Using the records below, filter out every line that lacks "complex" and copy the rest.

+ + +

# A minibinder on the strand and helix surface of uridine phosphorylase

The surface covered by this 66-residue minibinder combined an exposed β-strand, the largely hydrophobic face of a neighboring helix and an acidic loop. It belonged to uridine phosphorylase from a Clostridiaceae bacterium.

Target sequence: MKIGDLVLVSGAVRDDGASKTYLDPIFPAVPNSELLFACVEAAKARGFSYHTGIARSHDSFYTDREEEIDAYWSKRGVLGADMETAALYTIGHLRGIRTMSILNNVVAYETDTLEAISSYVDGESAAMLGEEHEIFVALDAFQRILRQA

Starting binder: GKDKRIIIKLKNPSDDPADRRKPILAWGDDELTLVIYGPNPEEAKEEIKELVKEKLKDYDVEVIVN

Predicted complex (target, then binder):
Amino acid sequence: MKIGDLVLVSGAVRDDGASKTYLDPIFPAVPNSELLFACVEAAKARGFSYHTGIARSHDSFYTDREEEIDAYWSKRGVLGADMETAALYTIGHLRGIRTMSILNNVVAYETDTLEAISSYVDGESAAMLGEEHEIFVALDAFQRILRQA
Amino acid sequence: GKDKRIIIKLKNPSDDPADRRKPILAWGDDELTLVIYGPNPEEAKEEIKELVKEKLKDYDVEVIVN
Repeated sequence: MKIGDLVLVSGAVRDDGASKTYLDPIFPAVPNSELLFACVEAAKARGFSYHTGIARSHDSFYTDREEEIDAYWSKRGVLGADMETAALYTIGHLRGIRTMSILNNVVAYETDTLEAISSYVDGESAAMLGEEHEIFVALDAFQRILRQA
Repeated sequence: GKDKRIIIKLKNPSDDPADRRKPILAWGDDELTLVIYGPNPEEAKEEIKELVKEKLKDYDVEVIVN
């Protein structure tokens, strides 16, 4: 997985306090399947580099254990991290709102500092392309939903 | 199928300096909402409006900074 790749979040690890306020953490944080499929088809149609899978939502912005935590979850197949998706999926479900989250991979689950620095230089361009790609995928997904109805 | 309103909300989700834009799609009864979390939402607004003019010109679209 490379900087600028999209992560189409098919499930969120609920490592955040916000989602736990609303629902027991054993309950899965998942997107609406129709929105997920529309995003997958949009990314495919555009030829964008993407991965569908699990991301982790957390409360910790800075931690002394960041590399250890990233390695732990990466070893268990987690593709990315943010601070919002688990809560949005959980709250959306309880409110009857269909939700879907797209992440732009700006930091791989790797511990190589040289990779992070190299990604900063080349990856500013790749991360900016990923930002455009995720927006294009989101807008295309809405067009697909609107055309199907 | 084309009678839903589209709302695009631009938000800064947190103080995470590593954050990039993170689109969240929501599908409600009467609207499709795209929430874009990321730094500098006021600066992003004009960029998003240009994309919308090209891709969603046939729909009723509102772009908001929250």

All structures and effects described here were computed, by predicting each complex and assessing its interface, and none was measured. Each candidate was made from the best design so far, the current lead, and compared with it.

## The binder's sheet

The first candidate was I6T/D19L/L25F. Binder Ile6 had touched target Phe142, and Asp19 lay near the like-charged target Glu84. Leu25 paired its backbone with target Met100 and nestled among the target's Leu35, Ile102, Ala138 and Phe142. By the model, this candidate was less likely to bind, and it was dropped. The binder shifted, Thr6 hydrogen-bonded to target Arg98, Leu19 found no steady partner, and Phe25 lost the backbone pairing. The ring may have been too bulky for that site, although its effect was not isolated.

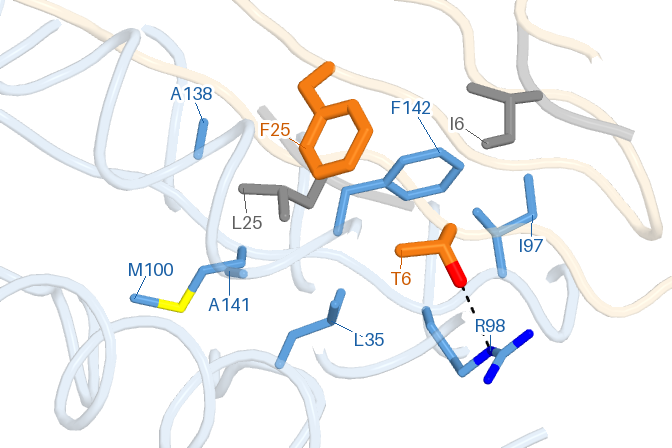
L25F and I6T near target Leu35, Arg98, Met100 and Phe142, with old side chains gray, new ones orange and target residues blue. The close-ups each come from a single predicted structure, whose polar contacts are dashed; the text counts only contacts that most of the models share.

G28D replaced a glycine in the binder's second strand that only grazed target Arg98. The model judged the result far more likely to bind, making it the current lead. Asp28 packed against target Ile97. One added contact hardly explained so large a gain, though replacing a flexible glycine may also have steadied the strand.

+ + +

#### [THE ANSWER]
Predicted complex (target, then binder):
All structures and effects described here were computed, by predicting each complex and assessing its interface, and none was measured. Each candidate was made from the best design so far, the current lead, and compared with it.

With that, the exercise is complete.